[Start of Attachment]

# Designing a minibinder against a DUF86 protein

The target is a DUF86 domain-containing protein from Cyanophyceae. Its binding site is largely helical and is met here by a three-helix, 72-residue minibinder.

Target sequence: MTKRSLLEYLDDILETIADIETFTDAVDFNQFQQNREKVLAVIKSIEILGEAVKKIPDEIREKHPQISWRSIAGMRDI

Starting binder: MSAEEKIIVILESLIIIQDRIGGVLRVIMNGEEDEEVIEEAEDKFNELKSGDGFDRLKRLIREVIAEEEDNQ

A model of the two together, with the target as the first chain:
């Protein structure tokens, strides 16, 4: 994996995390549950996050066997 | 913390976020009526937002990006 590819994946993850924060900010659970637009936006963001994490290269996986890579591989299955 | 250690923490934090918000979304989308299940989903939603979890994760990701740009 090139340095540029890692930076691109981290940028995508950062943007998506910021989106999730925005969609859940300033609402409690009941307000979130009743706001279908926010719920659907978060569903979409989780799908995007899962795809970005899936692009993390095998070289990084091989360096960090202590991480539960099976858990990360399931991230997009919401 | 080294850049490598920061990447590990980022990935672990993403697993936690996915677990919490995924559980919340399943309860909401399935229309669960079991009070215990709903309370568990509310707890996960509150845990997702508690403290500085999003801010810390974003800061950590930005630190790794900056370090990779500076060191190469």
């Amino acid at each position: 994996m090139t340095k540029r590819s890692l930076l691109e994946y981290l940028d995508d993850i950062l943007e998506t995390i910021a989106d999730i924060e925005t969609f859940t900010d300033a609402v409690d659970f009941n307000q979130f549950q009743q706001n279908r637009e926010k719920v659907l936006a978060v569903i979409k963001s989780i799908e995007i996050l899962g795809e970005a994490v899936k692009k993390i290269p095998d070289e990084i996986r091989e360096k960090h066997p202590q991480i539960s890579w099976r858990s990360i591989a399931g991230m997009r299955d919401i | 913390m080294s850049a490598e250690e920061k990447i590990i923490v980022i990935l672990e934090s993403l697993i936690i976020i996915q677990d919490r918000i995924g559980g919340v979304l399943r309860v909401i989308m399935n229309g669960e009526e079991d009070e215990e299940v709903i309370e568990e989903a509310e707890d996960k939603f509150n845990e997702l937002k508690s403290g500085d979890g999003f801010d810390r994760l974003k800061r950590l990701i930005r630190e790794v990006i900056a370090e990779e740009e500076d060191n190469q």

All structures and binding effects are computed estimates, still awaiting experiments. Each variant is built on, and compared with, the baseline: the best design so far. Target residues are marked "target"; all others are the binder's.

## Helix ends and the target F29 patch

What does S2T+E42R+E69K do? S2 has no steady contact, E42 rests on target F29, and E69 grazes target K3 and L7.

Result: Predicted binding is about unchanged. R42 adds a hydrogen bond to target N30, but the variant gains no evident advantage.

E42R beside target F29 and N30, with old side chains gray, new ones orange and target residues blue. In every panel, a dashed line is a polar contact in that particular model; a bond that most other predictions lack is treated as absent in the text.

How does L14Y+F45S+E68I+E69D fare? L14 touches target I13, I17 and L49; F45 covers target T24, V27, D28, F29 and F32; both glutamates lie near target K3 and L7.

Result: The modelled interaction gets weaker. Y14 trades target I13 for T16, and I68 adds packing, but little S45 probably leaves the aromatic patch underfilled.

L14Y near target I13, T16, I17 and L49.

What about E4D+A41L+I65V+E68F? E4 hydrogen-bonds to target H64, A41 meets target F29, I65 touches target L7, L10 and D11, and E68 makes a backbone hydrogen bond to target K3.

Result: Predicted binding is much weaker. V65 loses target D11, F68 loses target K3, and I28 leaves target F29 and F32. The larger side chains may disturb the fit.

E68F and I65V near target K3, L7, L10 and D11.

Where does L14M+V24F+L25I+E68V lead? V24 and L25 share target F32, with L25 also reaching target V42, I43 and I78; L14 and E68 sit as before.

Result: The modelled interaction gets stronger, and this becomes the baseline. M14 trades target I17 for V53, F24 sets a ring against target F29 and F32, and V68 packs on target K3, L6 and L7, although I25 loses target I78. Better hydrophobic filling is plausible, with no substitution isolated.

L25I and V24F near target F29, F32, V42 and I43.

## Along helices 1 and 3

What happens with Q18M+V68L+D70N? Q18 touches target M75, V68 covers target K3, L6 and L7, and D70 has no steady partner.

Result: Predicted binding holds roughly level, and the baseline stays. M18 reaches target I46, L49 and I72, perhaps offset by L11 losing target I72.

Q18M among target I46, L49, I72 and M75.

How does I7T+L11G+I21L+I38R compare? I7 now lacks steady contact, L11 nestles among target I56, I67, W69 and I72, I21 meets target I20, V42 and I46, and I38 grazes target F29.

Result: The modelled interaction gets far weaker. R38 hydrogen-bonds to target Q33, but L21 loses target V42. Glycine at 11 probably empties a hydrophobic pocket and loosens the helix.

[End of Attachment]

In the entries above, find the line holding "Result: The modelled interaction gets stronger, and" and the line holding "What happens with"; print both of them and every line between, exactly, and nothing else.

*Answer space:*
Result: The modelled interaction gets stronger, and this becomes the baseline. M14 trades target I17 for V53, F24 sets a ring against target F29 and F32, and V68 packs on target K3, L6 and L7, although I25 loses target I78. Better hydrophobic filling is plausible, with no substitution isolated.

L25I and V24F near target F29, F32, V42 and I43.

## Along helices 1 and 3

What happens with Q18M+V68L+D70N? Q18 touches target M75, V68 covers target K3, L6 and L7, and D70 has no steady partner.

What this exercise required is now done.